Chen Zhen, Yin Jiaxin, Feng Zhongqi, Zhang Yanlai, Liang Li, Wang Xiaojun, Wang Kai, Tang Ni
Department of Infectious Diseases, Key Laboratory of Molecular Biology for Infectious Diseases (Ministry of Education), Institute for Viral Hepatitis, the Second Affiliated Hospital, Chongqing Medical University, Chongqing, China.
Institute of Hepatobiliary Surgery, Southwest Hospital, Third Military Medical University (Army Medical University), Chongqing, China.

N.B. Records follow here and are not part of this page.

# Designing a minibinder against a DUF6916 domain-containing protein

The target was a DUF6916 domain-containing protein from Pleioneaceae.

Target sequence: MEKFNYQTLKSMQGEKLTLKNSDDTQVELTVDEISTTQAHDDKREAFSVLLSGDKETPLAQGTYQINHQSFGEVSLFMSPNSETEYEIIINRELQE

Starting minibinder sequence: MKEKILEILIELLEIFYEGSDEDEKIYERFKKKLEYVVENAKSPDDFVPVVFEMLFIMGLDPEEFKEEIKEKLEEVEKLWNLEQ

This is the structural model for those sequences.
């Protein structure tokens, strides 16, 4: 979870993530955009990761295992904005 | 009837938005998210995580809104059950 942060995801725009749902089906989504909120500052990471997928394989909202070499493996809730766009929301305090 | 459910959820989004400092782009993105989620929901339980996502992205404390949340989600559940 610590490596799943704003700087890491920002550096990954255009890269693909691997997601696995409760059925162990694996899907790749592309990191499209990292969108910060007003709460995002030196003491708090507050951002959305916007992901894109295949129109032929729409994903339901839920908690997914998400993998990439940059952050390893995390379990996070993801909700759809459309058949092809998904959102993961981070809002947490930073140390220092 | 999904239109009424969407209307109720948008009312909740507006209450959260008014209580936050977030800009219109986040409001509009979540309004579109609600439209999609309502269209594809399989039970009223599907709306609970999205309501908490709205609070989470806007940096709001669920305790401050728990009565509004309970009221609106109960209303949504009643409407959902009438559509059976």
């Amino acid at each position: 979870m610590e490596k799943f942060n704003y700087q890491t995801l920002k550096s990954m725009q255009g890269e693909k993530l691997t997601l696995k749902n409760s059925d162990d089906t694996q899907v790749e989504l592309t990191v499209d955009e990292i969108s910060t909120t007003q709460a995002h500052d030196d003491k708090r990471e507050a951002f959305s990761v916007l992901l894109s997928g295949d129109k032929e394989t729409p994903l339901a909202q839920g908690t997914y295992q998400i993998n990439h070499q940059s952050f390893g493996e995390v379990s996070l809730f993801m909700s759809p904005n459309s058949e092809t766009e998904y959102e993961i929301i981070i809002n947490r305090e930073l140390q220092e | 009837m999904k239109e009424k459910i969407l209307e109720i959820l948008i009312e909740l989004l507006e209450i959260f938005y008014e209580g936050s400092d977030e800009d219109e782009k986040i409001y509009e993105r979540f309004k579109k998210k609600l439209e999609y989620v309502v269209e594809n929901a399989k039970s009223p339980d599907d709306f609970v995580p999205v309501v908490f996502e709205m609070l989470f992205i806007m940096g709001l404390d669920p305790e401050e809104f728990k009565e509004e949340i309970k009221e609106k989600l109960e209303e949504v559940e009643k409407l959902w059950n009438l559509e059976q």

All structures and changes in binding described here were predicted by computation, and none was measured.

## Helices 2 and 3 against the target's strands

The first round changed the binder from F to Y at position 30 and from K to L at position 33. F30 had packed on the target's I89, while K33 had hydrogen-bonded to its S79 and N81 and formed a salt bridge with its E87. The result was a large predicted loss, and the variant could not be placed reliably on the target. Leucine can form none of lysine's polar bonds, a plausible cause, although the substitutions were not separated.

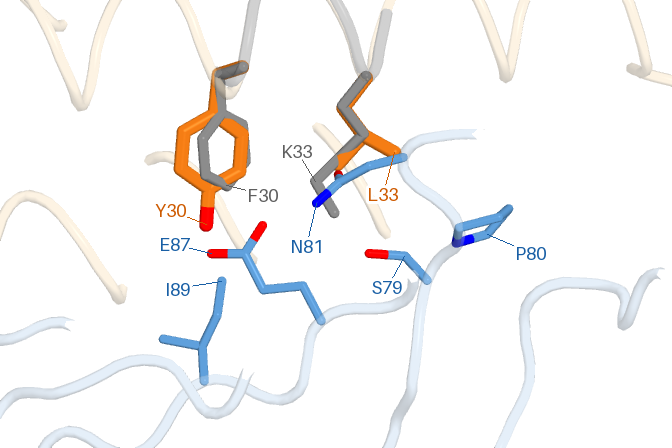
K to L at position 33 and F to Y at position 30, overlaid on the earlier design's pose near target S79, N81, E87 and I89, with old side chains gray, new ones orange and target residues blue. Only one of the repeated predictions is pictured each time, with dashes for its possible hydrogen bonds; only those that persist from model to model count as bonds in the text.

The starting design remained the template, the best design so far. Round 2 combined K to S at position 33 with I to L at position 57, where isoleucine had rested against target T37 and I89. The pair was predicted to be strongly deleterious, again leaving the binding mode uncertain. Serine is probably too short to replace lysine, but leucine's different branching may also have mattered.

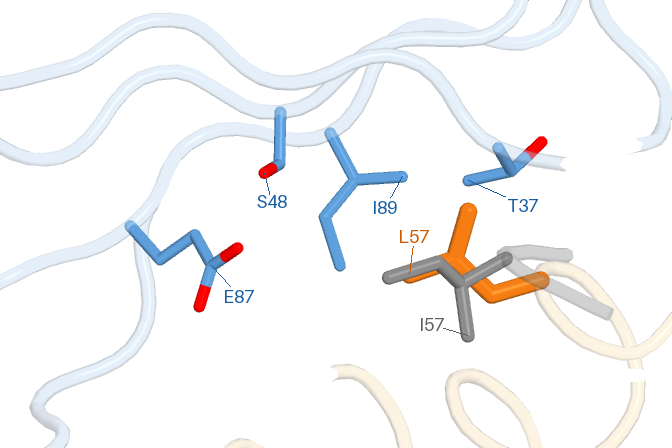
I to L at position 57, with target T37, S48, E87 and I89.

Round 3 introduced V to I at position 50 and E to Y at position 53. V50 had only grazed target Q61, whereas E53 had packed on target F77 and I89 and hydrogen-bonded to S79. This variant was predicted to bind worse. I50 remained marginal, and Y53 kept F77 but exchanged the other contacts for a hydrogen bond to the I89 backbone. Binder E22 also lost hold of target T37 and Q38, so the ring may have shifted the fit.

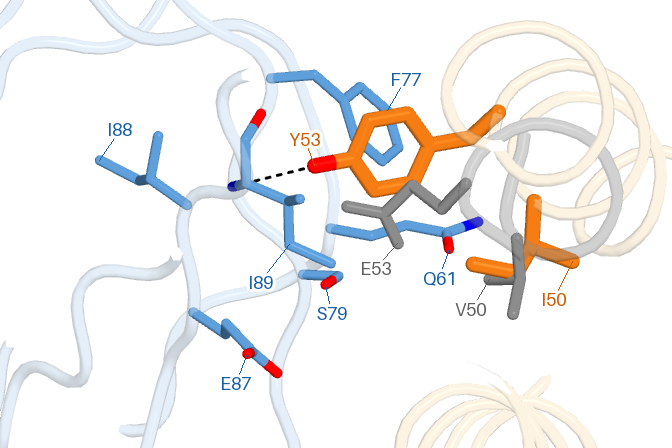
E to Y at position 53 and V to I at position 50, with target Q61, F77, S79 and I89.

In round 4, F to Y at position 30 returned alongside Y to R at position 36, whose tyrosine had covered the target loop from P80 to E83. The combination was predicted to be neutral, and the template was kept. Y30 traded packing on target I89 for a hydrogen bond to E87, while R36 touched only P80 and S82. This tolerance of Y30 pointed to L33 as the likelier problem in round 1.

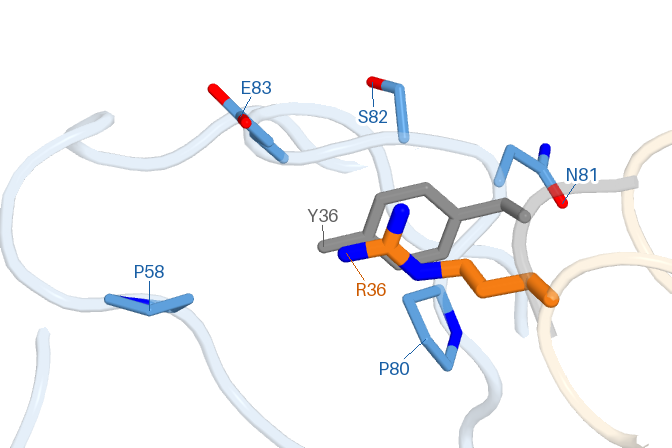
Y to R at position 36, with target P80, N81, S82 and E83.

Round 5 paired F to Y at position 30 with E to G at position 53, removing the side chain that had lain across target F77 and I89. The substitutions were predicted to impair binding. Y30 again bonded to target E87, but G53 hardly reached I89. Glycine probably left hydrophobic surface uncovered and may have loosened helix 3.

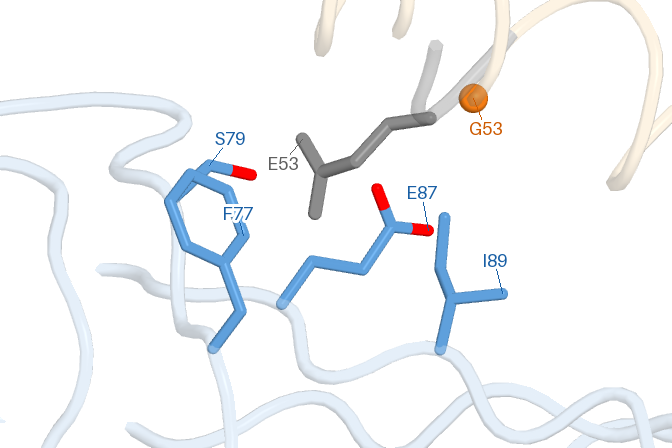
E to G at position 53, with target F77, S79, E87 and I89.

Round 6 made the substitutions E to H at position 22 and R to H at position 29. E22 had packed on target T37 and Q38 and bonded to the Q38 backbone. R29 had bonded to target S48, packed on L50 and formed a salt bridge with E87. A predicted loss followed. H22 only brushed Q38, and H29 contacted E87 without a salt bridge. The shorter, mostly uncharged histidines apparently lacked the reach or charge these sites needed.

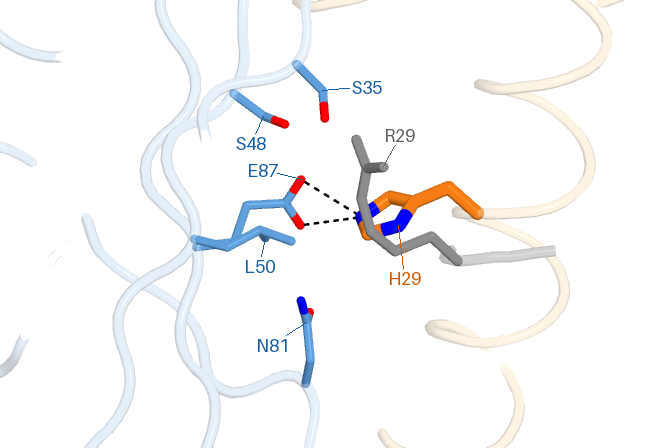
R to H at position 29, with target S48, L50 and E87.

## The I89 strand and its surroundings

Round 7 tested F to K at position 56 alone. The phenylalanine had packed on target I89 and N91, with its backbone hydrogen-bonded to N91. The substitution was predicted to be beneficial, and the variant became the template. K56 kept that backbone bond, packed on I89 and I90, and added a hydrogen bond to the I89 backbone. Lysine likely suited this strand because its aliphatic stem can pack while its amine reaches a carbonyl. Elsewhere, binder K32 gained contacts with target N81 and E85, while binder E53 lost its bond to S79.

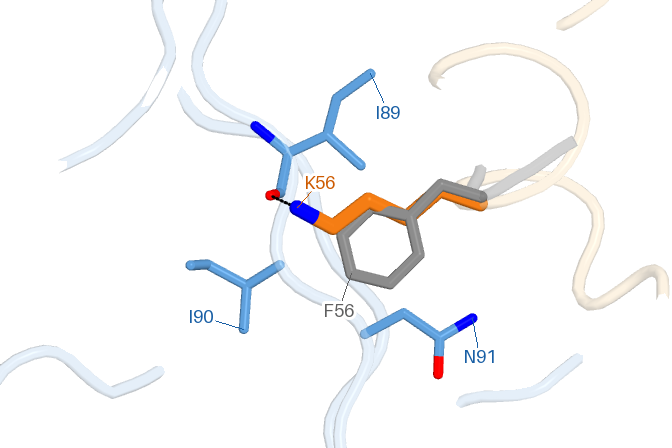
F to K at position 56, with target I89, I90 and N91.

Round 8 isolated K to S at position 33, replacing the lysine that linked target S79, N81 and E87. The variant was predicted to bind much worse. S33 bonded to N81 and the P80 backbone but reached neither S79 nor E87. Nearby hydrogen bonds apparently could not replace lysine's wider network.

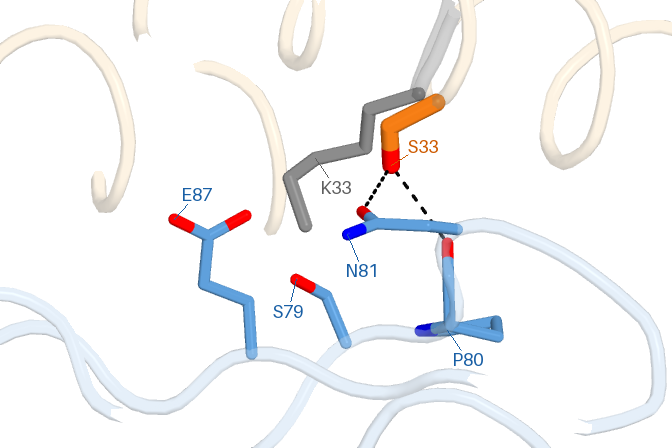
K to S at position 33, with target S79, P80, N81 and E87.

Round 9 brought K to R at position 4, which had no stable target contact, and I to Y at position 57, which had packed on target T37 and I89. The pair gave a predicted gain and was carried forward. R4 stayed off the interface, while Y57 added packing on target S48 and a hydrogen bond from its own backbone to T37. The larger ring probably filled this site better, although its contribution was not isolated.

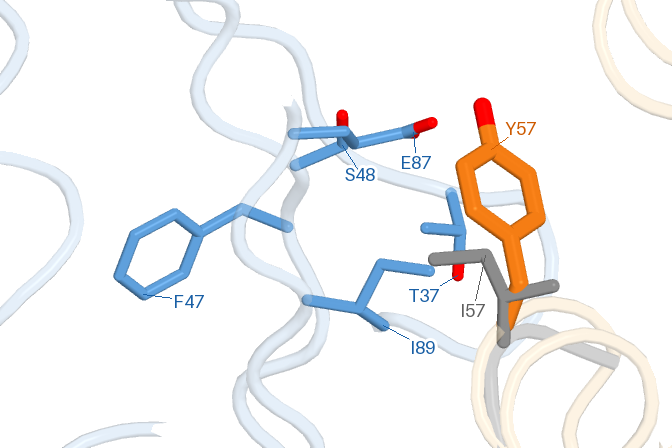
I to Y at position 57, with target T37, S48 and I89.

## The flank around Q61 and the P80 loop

Cell Death Dis. 2025 Jul 12;16(1):518. doi: 10.1038/s41419-025-07844-1.
The m6A methyltransferase METTL3 is a key regulator of RNA m6A modification, which plays a critical role in cancer development. Despite the significance of METTL3 in hepatocellular carcinoma (HCC), its post-translational modifications and their functional implications in HCC remain poorly understood. The present study reveals that METTL3 undergoes O-GlcNAcylation, which enhances its stability and promotes HCC progression. Specific O-GlcNAcylation sites (T186/S192/S193) in METTL3 are identified. O-GlcNAc modification reduces METTL3 ubiquitination, thereby increasing protein stability, and enhances its interaction with WTAP, thereby sustaining m6A levels in hepatoma cells. Notably, METTL3 O-GlcNAcylation upregulates the expression of minichromosome maintenance protein 10 (MCM10) by stabilizing its mRNA via an m6A-IGF2BP3-dependent manner. Targeting METTL3 O-GlcNAcylation with designed peptides effectively inhibits HCC growth both in vitro and in vivo. Collectively, our findings provide insights into the regulatory role of O-GlcNAcylation in modulating the m6A epitranscriptome and suggest the potential therapeutic relevance of targeting METTL3 O-GlcNAcylation in HCC.
m6A甲基转移酶METTL3是RNA m6A修饰的关键调节因子,在癌症发展中起关键作用。尽管METTL3在肝细胞癌(HCC)中具有重要意义,但其翻译后修饰及其在HCC中的功能意义仍知之甚少。本研究揭示METTL3发生O-GlcNAc糖基化修饰,这增强了其稳定性并促进HCC进展。确定了METTL3中特定的O-GlcNAc糖基化位点(T186/S192/S193)。O-GlcNAc修饰减少了METTL3的泛素化,从而提高了蛋白质稳定性,并增强了其与WTAP的相互作用,从而维持肝癌细胞中的m6A水平。值得注意的是,METTL3的O-GlcNAc糖基化修饰通过m6A-IGF2BP3依赖性方式稳定微小染色体维持蛋白10(MCM10)的mRNA,从而上调其表达。用设计的肽靶向METTL3的O-GlcNAc糖基化修饰可有效抑制体外和体内HCC的生长。总的来说,我们的研究结果为O-GlcNAc糖基化修饰在调节m6A表观转录组中的调控作用提供了见解,并表明靶向METTL3的O-GlcNAc糖基化修饰在HCC中的潜在治疗意义。